Seorang Petani di Musi Rawas Tewas Gantung Diri di Rumahnya, Pertama Kali Ditemukan oleh Istrinya
tarso romli July 26, 2026 06:27 PM

 

 

Baca juga: Warga Desa Kemuning Jaya OKU Timur Gantung Diri di Sawah, Diduga Pengaruh Menuntut Ilmu Spiritual

SRIPOKU.COM, MUSI RAWAS — Seorang petani berinisial Udin (46) ditemukan tewas gantung diri di dalam rumahnya di Desa Sungai Pinang, Kecamatan Muara Lakitan, Kabupaten Musi Rawas, Provinsi Sumatera Selatan, pada Sabtu (25/7/2026) sekitar pukul 12.30 WIB.
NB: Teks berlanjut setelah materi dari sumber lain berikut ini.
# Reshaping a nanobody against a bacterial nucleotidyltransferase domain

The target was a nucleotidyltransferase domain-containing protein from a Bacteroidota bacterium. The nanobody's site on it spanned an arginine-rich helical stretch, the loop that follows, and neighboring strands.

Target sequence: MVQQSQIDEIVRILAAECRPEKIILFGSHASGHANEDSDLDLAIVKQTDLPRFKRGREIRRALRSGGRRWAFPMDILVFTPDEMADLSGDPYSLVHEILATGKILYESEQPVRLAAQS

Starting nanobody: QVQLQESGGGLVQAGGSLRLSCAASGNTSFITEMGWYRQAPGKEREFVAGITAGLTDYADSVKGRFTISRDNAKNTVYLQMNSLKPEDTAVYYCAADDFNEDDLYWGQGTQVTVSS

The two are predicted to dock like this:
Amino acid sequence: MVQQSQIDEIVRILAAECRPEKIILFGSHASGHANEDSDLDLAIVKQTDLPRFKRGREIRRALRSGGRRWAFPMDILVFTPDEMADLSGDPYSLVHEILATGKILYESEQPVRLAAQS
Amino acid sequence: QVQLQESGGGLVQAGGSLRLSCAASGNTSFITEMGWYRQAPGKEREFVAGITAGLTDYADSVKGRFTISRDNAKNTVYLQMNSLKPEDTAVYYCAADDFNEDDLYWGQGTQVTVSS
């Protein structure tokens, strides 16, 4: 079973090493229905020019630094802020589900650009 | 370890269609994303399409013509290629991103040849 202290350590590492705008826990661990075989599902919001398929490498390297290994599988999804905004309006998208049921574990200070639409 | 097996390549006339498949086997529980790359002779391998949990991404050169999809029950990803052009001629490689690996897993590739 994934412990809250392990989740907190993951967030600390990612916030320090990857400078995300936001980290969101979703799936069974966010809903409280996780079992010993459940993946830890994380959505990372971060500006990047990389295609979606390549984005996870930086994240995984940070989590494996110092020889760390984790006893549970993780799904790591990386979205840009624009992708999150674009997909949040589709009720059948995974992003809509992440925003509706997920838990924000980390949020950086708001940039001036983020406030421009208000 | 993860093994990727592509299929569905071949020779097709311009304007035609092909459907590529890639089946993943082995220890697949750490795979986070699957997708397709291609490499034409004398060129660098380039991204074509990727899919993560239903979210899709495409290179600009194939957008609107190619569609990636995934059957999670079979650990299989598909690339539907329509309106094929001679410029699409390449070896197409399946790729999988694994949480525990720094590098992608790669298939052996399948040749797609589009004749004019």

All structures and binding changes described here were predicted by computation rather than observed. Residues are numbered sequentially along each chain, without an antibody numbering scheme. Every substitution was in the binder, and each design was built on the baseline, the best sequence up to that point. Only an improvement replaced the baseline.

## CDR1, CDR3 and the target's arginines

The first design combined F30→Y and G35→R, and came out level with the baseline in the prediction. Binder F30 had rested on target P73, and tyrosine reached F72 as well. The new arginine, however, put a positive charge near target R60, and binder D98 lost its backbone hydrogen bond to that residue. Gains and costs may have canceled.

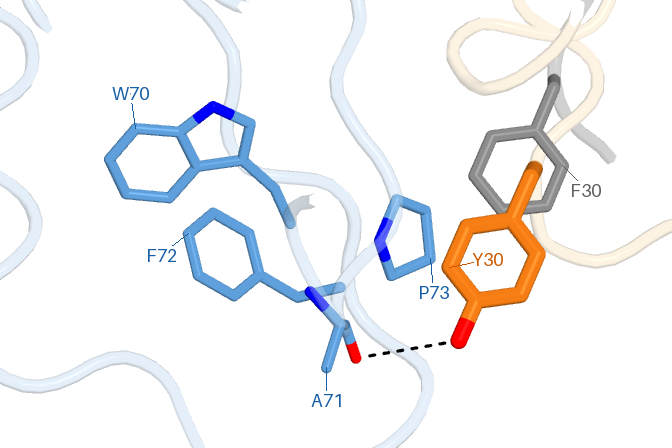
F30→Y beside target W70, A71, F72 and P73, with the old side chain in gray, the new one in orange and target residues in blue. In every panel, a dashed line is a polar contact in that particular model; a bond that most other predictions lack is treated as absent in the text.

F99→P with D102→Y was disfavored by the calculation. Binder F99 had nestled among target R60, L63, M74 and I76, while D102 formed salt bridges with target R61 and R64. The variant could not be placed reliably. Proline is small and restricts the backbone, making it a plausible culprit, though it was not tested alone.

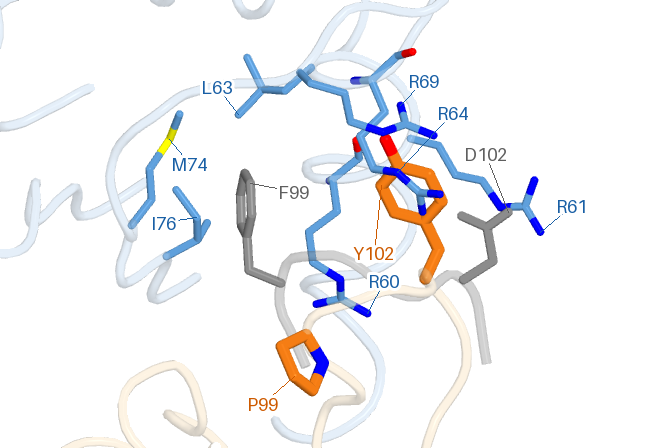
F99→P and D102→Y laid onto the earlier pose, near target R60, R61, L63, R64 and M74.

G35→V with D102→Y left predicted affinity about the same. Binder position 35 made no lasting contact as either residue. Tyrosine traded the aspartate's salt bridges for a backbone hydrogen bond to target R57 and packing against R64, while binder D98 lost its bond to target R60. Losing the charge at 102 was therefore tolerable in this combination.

Jenazah korban pertama kali ditemukan oleh istrinya sendiri yang baru saja pulang dari kebun.

Kapolres Musi Rawas AKBP Agung Adhitya Prananta melalui Kapolsek Muara Lakitan AKP Hendrawan saat dikonfirmasi pada Minggu (26/7/2026) membenarkan adanya peristiwa tragis tersebut.
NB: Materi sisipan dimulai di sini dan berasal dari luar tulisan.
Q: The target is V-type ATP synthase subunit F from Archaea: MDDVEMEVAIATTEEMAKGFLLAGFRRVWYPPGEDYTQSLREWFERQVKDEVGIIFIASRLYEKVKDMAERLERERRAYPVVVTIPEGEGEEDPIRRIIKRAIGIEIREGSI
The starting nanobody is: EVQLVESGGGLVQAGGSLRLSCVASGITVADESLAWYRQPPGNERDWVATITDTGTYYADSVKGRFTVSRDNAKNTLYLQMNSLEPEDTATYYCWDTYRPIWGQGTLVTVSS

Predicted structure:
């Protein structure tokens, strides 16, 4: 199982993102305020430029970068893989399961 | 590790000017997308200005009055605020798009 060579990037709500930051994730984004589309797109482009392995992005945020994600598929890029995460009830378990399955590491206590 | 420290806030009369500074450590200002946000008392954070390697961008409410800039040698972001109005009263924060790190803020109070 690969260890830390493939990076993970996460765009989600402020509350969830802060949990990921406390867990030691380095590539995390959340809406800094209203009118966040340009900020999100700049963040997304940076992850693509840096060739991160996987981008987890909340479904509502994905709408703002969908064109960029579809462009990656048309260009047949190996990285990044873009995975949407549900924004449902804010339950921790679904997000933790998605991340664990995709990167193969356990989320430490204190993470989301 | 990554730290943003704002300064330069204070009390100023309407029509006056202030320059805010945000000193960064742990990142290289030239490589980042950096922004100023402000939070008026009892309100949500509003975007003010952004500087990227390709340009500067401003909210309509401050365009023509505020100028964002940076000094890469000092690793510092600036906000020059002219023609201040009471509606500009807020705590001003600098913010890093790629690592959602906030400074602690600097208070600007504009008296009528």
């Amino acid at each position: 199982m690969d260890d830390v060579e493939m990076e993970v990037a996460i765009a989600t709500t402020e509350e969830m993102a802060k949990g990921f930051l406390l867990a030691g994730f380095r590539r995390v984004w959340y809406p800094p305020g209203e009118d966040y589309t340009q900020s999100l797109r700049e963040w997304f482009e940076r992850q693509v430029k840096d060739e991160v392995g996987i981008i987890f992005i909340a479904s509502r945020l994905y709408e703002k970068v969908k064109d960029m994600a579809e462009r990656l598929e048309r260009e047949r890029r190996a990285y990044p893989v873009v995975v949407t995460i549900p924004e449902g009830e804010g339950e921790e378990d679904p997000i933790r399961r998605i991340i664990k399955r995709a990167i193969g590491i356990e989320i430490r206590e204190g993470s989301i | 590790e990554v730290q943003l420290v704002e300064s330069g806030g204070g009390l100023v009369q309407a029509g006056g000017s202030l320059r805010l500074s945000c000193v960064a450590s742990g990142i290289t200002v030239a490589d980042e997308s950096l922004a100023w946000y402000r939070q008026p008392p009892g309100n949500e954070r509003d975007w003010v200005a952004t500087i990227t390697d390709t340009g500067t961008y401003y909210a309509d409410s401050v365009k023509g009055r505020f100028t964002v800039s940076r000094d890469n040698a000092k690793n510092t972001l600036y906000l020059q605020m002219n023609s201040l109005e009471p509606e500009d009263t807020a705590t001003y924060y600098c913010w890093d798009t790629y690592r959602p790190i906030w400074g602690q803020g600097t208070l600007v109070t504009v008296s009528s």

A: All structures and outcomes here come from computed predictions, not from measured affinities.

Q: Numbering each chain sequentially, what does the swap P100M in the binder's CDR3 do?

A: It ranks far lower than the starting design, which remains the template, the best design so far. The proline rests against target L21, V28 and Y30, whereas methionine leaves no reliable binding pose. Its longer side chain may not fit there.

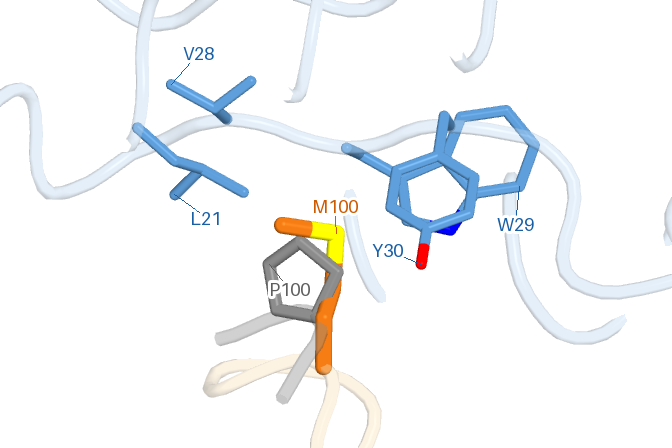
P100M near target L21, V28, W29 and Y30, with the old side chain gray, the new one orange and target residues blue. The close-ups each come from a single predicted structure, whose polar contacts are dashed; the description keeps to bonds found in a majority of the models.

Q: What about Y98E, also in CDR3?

Berdasarkan keterangan saksi, kejadian bermula pada Sabtu pagi sekitar pukul 08.00 WIB ketika istri korban, Rosdiana, bersama dua orang saksi lainnya pergi ke kebun.
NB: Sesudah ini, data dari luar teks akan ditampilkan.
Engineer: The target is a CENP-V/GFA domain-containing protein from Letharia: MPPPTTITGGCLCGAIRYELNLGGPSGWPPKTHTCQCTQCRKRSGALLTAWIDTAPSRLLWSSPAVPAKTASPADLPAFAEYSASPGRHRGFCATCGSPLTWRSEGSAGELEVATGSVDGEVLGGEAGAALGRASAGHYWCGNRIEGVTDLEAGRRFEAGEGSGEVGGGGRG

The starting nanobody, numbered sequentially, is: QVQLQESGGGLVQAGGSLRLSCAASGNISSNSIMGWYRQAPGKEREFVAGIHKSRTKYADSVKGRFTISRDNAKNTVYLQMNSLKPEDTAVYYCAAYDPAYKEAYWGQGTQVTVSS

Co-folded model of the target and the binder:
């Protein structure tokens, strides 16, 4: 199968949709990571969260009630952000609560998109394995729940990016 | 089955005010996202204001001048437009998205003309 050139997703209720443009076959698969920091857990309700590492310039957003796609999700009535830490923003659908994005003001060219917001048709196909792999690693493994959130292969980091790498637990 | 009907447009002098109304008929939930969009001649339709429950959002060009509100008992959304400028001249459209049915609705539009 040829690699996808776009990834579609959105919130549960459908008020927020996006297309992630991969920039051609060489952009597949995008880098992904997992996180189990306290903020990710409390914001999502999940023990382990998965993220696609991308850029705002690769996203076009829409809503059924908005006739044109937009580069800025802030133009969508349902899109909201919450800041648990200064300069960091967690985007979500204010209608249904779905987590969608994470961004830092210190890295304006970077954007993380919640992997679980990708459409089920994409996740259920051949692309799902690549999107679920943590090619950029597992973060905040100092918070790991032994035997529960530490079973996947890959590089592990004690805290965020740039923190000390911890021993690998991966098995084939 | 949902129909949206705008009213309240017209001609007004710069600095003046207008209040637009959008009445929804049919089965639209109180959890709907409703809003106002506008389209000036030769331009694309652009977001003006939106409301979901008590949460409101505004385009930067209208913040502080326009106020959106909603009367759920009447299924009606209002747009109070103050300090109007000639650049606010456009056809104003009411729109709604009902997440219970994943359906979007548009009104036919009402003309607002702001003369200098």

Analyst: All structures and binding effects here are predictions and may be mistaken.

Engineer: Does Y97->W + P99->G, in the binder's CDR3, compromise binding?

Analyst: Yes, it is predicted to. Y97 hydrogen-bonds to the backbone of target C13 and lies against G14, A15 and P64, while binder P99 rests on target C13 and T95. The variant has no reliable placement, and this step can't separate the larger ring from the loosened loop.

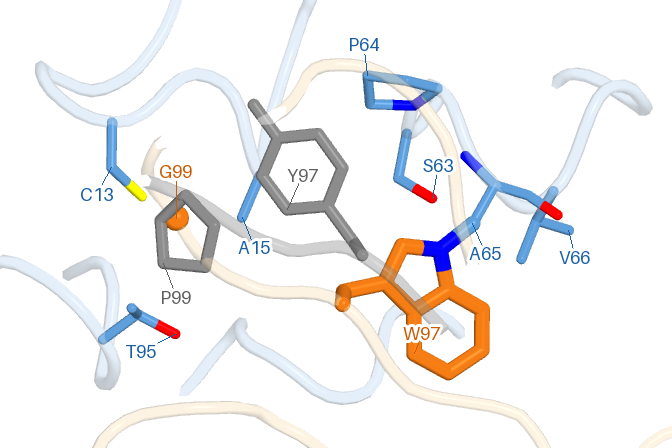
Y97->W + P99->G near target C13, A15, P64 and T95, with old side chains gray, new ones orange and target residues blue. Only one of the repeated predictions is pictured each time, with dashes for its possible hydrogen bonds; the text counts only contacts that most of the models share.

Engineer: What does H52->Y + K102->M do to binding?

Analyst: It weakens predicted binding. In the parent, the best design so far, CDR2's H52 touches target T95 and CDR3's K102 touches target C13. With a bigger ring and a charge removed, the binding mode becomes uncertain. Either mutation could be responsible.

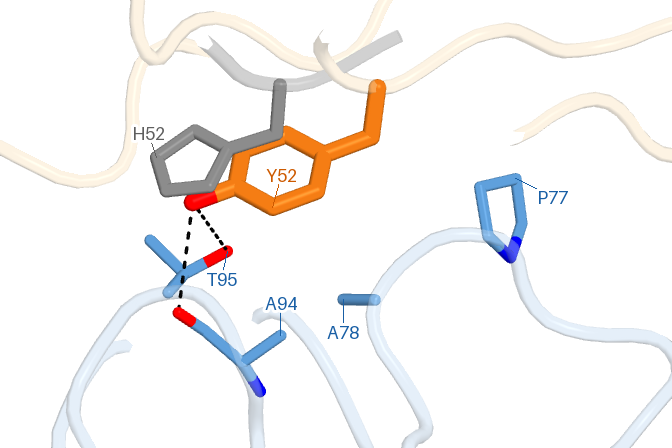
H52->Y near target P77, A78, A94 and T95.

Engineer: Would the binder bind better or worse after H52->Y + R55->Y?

Saat itu, korban diketahui masih tertidur di rumah.

Sekira pukul 12.30 WIB, sang istri pulang ke rumah dan hendak menuju ke dapur, namun ia langsung terkejut mendapati suaminya sudah dalam kondisi tergantung.

"Saat pertama kali ditemukan, kondisi korban dalam posisi tergantung dengan leher terikat tali nilon warna kuning dengan kaki terlipat ke belakang menyentuh lantai," ujar AKP Hendrawan.

Melihat suaminya dalam kondisi tersebut, istri korban yang panik seketika meminta pertolongan kepada Kepala Dusun setempat.

Sekira pukul 13.20 WIB, jajaran kepolisian yang dipimpin oleh Kanit Reskrim Ipda Erwin Friansyah bersama personel Polsek Muara Lakitan dan tim medis Puskesmas langsung mendatangi lokasi untuk melakukan olah tempat kejadian perkara (TKP).

"Di dekat korban ditemukan, di bagian belakang sebelah kiri ada kursi plastik warna hijau yang diduga digunakan oleh korban," jelasnya.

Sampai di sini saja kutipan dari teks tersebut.